**Prompt:** A verbatim transcript of the lines below, starting at the first and ending with the one that holds "The starting design is", is what should be produced.

(Extracted data entries)
'''
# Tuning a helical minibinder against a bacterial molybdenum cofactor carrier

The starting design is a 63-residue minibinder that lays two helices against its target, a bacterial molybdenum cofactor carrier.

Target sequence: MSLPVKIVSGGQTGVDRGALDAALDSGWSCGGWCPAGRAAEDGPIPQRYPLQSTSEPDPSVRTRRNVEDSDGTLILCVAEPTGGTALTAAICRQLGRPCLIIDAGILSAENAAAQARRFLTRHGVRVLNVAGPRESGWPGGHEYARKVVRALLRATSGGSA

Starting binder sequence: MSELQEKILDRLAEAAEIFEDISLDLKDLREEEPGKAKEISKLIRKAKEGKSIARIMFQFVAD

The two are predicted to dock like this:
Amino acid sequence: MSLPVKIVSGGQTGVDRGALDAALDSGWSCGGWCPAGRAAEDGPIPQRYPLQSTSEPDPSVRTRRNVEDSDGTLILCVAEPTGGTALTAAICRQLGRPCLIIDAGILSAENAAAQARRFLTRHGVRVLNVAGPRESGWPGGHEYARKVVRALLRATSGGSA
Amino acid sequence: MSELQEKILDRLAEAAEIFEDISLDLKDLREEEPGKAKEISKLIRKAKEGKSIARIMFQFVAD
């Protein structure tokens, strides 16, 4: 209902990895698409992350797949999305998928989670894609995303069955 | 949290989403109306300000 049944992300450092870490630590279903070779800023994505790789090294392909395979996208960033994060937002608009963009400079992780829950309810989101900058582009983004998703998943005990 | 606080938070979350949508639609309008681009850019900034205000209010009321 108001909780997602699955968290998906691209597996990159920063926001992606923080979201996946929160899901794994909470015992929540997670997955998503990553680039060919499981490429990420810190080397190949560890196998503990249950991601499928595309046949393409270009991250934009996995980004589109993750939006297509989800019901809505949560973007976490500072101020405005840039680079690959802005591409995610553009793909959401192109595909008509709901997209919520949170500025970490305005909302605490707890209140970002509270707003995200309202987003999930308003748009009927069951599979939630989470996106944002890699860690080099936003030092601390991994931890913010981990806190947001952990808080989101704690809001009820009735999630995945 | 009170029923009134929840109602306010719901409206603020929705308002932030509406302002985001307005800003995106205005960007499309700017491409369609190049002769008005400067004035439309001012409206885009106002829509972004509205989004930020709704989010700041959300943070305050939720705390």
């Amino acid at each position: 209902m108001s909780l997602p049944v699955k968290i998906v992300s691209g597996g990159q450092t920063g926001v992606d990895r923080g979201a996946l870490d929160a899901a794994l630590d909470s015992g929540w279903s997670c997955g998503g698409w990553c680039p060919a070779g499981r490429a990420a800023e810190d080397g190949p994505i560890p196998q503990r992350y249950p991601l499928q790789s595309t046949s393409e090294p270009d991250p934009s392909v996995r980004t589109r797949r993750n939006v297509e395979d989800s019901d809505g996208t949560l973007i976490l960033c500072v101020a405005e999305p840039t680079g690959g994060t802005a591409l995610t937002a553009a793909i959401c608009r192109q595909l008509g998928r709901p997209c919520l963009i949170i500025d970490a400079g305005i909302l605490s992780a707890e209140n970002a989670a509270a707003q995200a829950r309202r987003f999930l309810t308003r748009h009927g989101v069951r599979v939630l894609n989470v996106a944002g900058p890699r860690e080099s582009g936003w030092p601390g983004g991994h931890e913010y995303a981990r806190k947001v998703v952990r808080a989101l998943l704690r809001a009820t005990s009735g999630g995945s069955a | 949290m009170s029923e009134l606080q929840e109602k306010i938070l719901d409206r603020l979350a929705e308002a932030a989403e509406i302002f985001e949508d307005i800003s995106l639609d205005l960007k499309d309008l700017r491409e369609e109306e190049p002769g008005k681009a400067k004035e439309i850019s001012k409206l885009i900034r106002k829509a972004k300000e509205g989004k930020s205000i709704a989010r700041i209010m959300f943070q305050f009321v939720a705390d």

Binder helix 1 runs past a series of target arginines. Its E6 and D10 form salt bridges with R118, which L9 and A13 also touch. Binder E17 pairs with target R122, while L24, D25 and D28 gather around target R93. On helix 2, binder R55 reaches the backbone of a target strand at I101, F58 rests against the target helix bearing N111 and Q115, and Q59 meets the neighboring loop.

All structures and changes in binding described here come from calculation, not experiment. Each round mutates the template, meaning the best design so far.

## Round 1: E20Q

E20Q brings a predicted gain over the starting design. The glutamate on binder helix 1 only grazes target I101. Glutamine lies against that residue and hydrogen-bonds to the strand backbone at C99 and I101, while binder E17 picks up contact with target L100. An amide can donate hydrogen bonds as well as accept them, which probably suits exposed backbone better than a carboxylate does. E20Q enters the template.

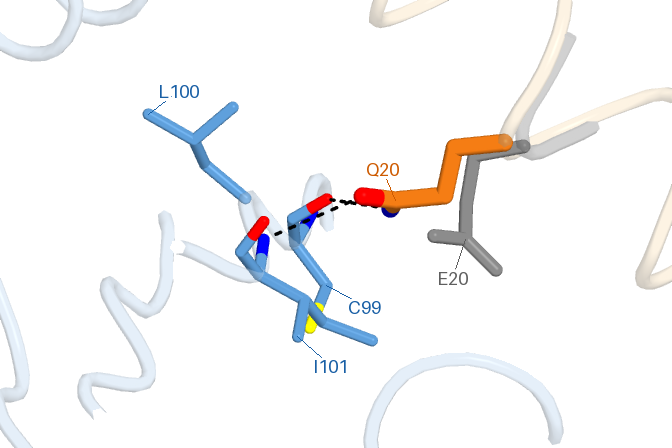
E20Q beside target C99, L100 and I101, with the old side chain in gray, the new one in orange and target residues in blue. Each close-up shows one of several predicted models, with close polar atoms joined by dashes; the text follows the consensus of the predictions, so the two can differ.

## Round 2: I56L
'''
**Response area:**
# Tuning a helical minibinder against a bacterial molybdenum cofactor carrier

The starting design is a 63-residue minibinder that lays two helices against its target, a bacterial molybdenum cofactor carrier.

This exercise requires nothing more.